* [Your goal] Repeat the whole listing exactly as it appears.

* [Given data]
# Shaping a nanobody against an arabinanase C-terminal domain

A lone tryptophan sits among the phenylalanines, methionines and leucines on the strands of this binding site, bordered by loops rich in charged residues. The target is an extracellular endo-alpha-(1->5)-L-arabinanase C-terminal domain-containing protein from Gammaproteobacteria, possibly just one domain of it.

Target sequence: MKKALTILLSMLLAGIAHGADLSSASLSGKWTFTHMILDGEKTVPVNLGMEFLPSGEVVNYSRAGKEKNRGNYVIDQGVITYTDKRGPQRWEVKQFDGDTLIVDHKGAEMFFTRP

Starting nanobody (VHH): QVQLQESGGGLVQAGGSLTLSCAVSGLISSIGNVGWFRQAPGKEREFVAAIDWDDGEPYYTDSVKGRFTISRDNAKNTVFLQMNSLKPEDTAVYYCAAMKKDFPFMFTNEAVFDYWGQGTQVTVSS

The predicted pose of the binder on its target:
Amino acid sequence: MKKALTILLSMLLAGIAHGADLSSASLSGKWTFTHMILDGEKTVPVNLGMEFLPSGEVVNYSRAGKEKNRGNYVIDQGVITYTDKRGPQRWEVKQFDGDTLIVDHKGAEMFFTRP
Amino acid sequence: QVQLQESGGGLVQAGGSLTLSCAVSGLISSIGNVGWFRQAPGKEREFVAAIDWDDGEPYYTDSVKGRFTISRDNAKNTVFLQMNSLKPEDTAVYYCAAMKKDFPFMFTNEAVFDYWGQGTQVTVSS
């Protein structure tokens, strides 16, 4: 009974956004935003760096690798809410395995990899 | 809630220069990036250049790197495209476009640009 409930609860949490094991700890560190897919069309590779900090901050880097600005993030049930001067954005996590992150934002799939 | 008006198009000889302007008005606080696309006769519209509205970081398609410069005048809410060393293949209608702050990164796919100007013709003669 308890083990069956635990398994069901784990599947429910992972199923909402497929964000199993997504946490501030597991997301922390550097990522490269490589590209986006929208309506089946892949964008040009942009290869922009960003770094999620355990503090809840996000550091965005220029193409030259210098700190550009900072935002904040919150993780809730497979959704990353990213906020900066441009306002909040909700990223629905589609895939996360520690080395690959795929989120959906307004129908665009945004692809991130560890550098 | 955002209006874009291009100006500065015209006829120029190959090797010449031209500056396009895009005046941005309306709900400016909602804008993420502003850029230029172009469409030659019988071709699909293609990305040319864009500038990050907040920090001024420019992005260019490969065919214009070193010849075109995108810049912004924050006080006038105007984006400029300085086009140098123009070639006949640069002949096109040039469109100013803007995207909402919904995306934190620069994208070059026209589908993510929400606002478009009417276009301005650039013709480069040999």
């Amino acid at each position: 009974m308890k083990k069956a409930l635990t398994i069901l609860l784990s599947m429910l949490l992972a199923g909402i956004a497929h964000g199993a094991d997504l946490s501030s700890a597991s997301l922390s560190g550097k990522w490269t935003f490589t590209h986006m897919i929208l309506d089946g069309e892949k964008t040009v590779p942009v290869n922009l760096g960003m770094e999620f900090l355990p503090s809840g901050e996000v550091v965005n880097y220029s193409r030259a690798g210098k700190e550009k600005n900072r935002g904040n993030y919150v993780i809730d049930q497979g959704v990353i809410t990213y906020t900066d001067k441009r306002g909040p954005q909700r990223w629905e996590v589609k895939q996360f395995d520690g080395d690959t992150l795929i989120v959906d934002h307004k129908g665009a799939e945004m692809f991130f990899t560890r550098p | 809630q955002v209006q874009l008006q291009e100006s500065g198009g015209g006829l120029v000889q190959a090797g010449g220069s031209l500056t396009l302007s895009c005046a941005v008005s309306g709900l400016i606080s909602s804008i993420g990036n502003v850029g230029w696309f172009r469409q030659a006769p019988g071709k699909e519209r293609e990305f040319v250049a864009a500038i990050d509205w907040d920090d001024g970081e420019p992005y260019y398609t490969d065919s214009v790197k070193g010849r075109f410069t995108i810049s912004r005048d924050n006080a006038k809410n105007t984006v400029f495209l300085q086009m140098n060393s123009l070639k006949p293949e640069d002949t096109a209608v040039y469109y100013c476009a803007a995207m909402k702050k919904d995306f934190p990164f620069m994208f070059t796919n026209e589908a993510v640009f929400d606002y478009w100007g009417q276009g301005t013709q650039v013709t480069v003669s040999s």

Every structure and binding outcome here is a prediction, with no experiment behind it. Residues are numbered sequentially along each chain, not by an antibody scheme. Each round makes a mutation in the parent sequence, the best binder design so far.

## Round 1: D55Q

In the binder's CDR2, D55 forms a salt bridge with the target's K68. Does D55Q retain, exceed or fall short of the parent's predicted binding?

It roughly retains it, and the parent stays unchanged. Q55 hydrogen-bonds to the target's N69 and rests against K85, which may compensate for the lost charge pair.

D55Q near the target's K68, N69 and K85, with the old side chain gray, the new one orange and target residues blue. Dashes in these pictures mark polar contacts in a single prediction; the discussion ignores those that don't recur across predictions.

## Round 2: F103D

* [Answer for the task]
# Shaping a nanobody against an arabinanase C-terminal domain

A lone tryptophan sits among the phenylalanines, methionines and leucines on the strands of this binding site, bordered by loops rich in charged residues. The target is an extracellular endo-alpha-(1->5)-L-arabinanase C-terminal domain-containing protein from Gammaproteobacteria, possibly just one domain of it.

Target sequence: MKKALTILLSMLLAGIAHGADLSSASLSGKWTFTHMILDGEKTVPVNLGMEFLPSGEVVNYSRAGKEKNRGNYVIDQGVITYTDKRGPQRWEVKQFDGDTLIVDHKGAEMFFTRP

Starting nanobody (VHH): QVQLQESGGGLVQAGGSLTLSCAVSGLISSIGNVGWFRQAPGKEREFVAAIDWDDGEPYYTDSVKGRFTISRDNAKNTVFLQMNSLKPEDTAVYYCAAMKKDFPFMFTNEAVFDYWGQGTQVTVSS

The predicted pose of the binder on its target:
Amino acid sequence: MKKALTILLSMLLAGIAHGADLSSASLSGKWTFTHMILDGEKTVPVNLGMEFLPSGEVVNYSRAGKEKNRGNYVIDQGVITYTDKRGPQRWEVKQFDGDTLIVDHKGAEMFFTRP
Amino acid sequence: QVQLQESGGGLVQAGGSLTLSCAVSGLISSIGNVGWFRQAPGKEREFVAAIDWDDGEPYYTDSVKGRFTISRDNAKNTVFLQMNSLKPEDTAVYYCAAMKKDFPFMFTNEAVFDYWGQGTQVTVSS
């Protein structure tokens, strides 16, 4: 009974956004935003760096690798809410395995990899 | 809630220069990036250049790197495209476009640009 409930609860949490094991700890560190897919069309590779900090901050880097600005993030049930001067954005996590992150934002799939 | 008006198009000889302007008005606080696309006769519209509205970081398609410069005048809410060393293949209608702050990164796919100007013709003669 308890083990069956635990398994069901784990599947429910992972199923909402497929964000199993997504946490501030597991997301922390550097990522490269490589590209986006929208309506089946892949964008040009942009290869922009960003770094999620355990503090809840996000550091965005220029193409030259210098700190550009900072935002904040919150993780809730497979959704990353990213906020900066441009306002909040909700990223629905589609895939996360520690080395690959795929989120959906307004129908665009945004692809991130560890550098 | 955002209006874009291009100006500065015209006829120029190959090797010449031209500056396009895009005046941005309306709900400016909602804008993420502003850029230029172009469409030659019988071709699909293609990305040319864009500038990050907040920090001024420019992005260019490969065919214009070193010849075109995108810049912004924050006080006038105007984006400029300085086009140098123009070639006949640069002949096109040039469109100013803007995207909402919904995306934190620069994208070059026209589908993510929400606002478009009417276009301005650039013709480069040999």
């Amino acid at each position: 009974m308890k083990k069956a409930l635990t398994i069901l609860l784990s599947m429910l949490l992972a199923g909402i956004a497929h964000g199993a094991d997504l946490s501030s700890a597991s997301l922390s560190g550097k990522w490269t935003f490589t590209h986006m897919i929208l309506d089946g069309e892949k964008t040009v590779p942009v290869n922009l760096g960003m770094e999620f900090l355990p503090s809840g901050e996000v550091v965005n880097y220029s193409r030259a690798g210098k700190e550009k600005n900072r935002g904040n993030y919150v993780i809730d049930q497979g959704v990353i809410t990213y906020t900066d001067k441009r306002g909040p954005q909700r990223w629905e996590v589609k895939q996360f395995d520690g080395d690959t992150l795929i989120v959906d934002h307004k129908g665009a799939e945004m692809f991130f990899t560890r550098p | 809630q955002v209006q874009l008006q291009e100006s500065g198009g015209g006829l120029v000889q190959a090797g010449g220069s031209l500056t396009l302007s895009c005046a941005v008005s309306g709900l400016i606080s909602s804008i993420g990036n502003v850029g230029w696309f172009r469409q030659a006769p019988g071709k699909e519209r293609e990305f040319v250049a864009a500038i990050d509205w907040d920090d001024g970081e420019p992005y260019y398609t490969d065919s214009v790197k070193g010849r075109f410069t995108i810049s912004r005048d924050n006080a006038k809410n105007t984006v400029f495209l300085q086009m140098n060393s123009l070639k006949p293949e640069d002949t096109a209608v040039y469109y100013c476009a803007a995207m909402k702050k919904d995306f934190p990164f620069m994208f070059t796919n026209e589908a993510v640009f929400d606002y478009w100007g009417q276009g301005t013709q650039v013709t480069v003669s040999s």

Every structure and binding outcome here is a prediction, with no experiment behind it. Residues are numbered sequentially along each chain, not by an antibody scheme. Each round makes a mutation in the parent sequence, the best binder design so far.

## Round 1: D55Q

In the binder's CDR2, D55 forms a salt bridge with the target's K68. Does D55Q retain, exceed or fall short of the parent's predicted binding?

It roughly retains it, and the parent stays unchanged. Q55 hydrogen-bonds to the target's N69 and rests against K85, which may compensate for the lost charge pair.

D55Q near the target's K68, N69 and K85, with the old side chain gray, the new one orange and target residues blue. Dashes in these pictures mark polar contacts in a single prediction; the discussion ignores those that don't recur across predictions.

## Round 2: F103D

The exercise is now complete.